Un nuevo estudio muestra que la boca puede ser un reflejo más sensible del estado metabólico del cuerpo que la báscula. Los científicos han descubierto que las personas obesas tienen un microbioma oral completamente diferente al de las personas con un peso saludable.Este descubrimiento cambia el enfoque de la investigación de la flora intestinal tradicional a la cavidad bucal, lo que sugiere que los microorganismos orales pueden convertirse en un biomarcador importante para monitorear la salud metabólica y se espera que cambie nuestra comprensión tradicional sobre cómo detectar indicadores biológicos relacionados con la obesidad.

La obesidad es una enfermedad crónica y recurrente afectada por la dieta, la genética y el estilo de vida, que afecta a cientos de millones de personas en todo el mundo. Aunque investigaciones anteriores sobre las bases biológicas de la obesidad se han centrado principalmente en el denso ecosistema microbiano del intestino, el vínculo potencial entre los microbios orales y la obesidad ha recibido menos atención. Un nuevo estudio publicado recientemente en Cell Reports llena este vacío. Investigadores de la Universidad de Nueva York en Abu Dhabi analizaron muestras de saliva de 628 adultos y descubrieron que el microbioma oral de los pacientes obesos no sólo se diferencia del de la gente común en la composición de especies bacterianas, sino que también tiene diferencias significativas en las funciones activas de sus microorganismos.
Para profundizar más, el equipo de investigación no se limitó a una simple clasificación de especies microbianas, sino que analizó más a fondo las actividades genéticas dentro de la flora bucal, es decir, centrándose en lo que "hacen" estas bacterias. Los resultados muestran que el ecosistema bucal no es un entorno pasivo, sino que puede reflejar la salud sistémica a través de la actividad metabólica. En los participantes obesos, las vías bacterianas asociadas con la fermentación del azúcar y la producción de ácido láctico eran más activas, mientras que se reducía la capacidad de producir ciertos nutrientes esenciales. Los datos muestran que el índice de masa corporal (IMC) es uno de los factores más importantes que impulsan la variación en el microbioma oral, lo que sugiere que el microbioma oral refleja un estado metabólico más amplio.
El estudio señala que estos cambios tienen claras implicaciones metabólicas. Las especies relacionadas con la inflamación y la producción de lactato fueron más prominentes en las personas obesas, como los proinflamatorios Streptococcus parasanguinis y Actinomyces oris, y el Oribacterium sinus productor de lactato; al mismo tiempo, se redujeron las especies relacionadas con la síntesis de nutrientes. Esta reorganización metabólica es profunda: 94 vías metabólicas difieren entre los dos grupos, principalmente involucrando la degradación de carbohidratos, el metabolismo de aminoácidos y la producción de pequeñas moléculas de señalización. El ejemplo más obvio es la forma en que los microbios orales procesan el azúcar: los genes implicados en la producción de lactato, que se sabe que está estrechamente relacionado con la resistencia a la insulina y el estrés cardiometabólico, son más activos en personas obesas. Además, los niveles de metabolitos que afectan el apetito y el equilibrio energético, como la uridina y el uracilo, aumentan, mientras que las vías responsables de la síntesis de vitaminas B específicas están menos activas.

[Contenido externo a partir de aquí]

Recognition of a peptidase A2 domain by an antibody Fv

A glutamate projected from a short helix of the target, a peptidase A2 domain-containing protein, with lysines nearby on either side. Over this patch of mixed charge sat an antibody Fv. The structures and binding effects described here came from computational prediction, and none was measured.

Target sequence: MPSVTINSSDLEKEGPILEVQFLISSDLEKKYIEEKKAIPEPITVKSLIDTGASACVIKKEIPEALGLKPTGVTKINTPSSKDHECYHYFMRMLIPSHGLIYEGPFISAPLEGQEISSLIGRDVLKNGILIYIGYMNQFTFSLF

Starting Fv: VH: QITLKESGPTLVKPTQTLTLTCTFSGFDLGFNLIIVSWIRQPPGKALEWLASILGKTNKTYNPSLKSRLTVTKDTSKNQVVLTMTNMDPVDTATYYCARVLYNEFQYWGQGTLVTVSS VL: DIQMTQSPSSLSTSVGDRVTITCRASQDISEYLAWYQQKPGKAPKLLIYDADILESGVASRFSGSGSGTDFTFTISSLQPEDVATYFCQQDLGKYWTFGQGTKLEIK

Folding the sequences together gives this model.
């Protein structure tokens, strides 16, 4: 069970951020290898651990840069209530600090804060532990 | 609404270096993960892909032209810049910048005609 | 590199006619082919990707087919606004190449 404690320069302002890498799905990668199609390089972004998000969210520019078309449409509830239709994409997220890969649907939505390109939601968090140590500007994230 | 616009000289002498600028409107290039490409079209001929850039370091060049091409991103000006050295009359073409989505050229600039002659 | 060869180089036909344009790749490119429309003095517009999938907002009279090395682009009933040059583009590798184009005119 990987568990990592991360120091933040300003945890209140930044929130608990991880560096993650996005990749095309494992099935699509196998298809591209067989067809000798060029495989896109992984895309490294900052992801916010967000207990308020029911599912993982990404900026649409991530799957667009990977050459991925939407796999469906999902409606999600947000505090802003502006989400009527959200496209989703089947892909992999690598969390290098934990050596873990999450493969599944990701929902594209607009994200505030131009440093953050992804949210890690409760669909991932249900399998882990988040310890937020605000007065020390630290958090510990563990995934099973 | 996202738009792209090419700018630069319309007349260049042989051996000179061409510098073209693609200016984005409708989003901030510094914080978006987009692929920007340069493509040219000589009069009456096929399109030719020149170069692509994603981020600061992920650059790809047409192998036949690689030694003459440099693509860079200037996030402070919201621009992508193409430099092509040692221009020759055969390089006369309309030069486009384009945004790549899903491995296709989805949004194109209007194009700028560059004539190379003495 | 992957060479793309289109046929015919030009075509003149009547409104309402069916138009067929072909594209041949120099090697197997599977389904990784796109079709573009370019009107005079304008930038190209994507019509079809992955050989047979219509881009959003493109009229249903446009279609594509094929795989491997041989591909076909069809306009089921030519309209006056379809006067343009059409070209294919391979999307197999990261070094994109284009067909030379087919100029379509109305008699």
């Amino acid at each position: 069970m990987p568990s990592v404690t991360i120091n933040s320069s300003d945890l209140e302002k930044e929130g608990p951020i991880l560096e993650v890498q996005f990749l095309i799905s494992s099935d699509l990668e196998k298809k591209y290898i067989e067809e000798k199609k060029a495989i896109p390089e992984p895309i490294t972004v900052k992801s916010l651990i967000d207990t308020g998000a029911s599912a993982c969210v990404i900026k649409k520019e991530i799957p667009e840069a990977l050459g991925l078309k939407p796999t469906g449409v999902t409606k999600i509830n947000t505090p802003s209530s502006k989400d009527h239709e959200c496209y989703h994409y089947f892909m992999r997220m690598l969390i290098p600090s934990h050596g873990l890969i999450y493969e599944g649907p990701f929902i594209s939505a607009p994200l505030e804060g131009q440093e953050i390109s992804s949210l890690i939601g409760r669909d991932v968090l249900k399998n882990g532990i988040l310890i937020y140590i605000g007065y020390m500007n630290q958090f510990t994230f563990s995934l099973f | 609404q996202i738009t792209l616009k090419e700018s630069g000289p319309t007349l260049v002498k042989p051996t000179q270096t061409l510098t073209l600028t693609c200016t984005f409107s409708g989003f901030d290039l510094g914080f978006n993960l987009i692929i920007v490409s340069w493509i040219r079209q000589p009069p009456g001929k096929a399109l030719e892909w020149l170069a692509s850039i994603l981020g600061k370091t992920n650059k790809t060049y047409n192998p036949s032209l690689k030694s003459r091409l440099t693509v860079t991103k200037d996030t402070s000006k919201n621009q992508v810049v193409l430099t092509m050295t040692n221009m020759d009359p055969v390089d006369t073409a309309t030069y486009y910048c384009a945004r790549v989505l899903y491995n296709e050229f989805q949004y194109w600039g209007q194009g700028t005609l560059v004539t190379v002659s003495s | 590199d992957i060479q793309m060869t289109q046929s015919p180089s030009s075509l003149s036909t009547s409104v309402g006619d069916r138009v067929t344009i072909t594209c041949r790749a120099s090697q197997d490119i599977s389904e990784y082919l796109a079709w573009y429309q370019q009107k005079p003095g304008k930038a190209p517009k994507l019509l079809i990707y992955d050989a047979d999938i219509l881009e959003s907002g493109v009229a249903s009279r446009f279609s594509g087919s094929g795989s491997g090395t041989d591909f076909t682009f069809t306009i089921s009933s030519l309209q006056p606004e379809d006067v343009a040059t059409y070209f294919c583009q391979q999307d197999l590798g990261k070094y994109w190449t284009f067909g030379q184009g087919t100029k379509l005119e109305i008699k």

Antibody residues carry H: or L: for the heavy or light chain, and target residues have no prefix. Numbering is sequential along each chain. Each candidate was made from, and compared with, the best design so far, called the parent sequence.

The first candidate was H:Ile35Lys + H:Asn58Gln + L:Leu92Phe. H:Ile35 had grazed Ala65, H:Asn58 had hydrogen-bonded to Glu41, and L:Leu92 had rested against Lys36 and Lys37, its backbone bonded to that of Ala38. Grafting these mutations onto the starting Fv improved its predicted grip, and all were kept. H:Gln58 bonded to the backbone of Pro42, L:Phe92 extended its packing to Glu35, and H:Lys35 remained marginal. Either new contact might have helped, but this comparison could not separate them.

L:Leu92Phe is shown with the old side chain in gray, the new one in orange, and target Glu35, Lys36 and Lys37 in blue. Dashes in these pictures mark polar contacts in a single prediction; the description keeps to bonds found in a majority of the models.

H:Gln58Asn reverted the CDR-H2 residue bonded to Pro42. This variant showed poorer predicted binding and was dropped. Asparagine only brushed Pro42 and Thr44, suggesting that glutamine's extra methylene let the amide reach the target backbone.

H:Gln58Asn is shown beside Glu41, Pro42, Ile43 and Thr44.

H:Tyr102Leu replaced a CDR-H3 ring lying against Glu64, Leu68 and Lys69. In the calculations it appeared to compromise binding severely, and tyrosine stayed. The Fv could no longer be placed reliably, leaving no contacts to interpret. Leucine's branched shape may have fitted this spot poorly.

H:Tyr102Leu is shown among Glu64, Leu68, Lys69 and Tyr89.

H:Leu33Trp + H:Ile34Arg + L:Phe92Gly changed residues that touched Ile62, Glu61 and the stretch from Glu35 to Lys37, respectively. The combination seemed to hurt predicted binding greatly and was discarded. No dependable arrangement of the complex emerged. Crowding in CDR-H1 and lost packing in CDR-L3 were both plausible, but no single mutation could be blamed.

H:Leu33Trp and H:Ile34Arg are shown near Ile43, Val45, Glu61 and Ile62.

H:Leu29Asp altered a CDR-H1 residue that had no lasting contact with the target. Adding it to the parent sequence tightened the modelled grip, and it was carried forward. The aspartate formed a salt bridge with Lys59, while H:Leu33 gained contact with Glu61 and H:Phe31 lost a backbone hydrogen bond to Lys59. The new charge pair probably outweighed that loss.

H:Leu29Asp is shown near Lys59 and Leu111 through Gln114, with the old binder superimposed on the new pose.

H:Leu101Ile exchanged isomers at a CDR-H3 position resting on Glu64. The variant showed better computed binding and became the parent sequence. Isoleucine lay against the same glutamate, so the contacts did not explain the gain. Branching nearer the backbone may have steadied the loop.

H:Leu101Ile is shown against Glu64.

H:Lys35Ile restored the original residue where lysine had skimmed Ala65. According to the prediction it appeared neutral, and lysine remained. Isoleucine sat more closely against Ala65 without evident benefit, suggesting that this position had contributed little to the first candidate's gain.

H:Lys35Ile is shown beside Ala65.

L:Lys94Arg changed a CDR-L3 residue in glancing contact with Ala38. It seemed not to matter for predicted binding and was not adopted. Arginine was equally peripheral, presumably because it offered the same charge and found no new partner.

Los investigadores enfatizan que estos hallazgos no se limitan a la secuenciación microbiana. Al combinar datos del microbioma con metabolómica salival y marcadores sanguíneos clínicos, descubrieron que varias vías microbianas alteradas estaban asociadas con triglicéridos, enzimas hepáticas y otros marcadores cardiometabólicos. Cuando los investigadores incorporaron datos del microbioma oral en el modelo predictivo, la capacidad del modelo para diferenciar entre individuos obesos y de peso saludable mejoró significativamente.
Sin embargo, debido a que este estudio es transversal, aún no es posible determinar si estos cambios microbianos son la causa de la obesidad o una consecuencia de la obesidad. El equipo de investigación dijo que estos patrones pueden reflejar cambios metabólicos subyacentes en lugar de impulsar directamente la obesidad. Este es también el mayor suspenso que queda en el estudio: ¿es causa y efecto o correlación? Como siguiente paso, el equipo planea realizar estudios longitudinales en poblaciones para determinar si estas firmas del microbioma oral preceden a la enfermedad metabólica. Si se confirma esta asociación, las pruebas de saliva pueden convertirse en el futuro en una herramienta práctica y no invasiva de detección temprana o de intervención dirigida para predecir el riesgo de aumento de peso, resistencia a la insulina o deterioro cardiometabólico.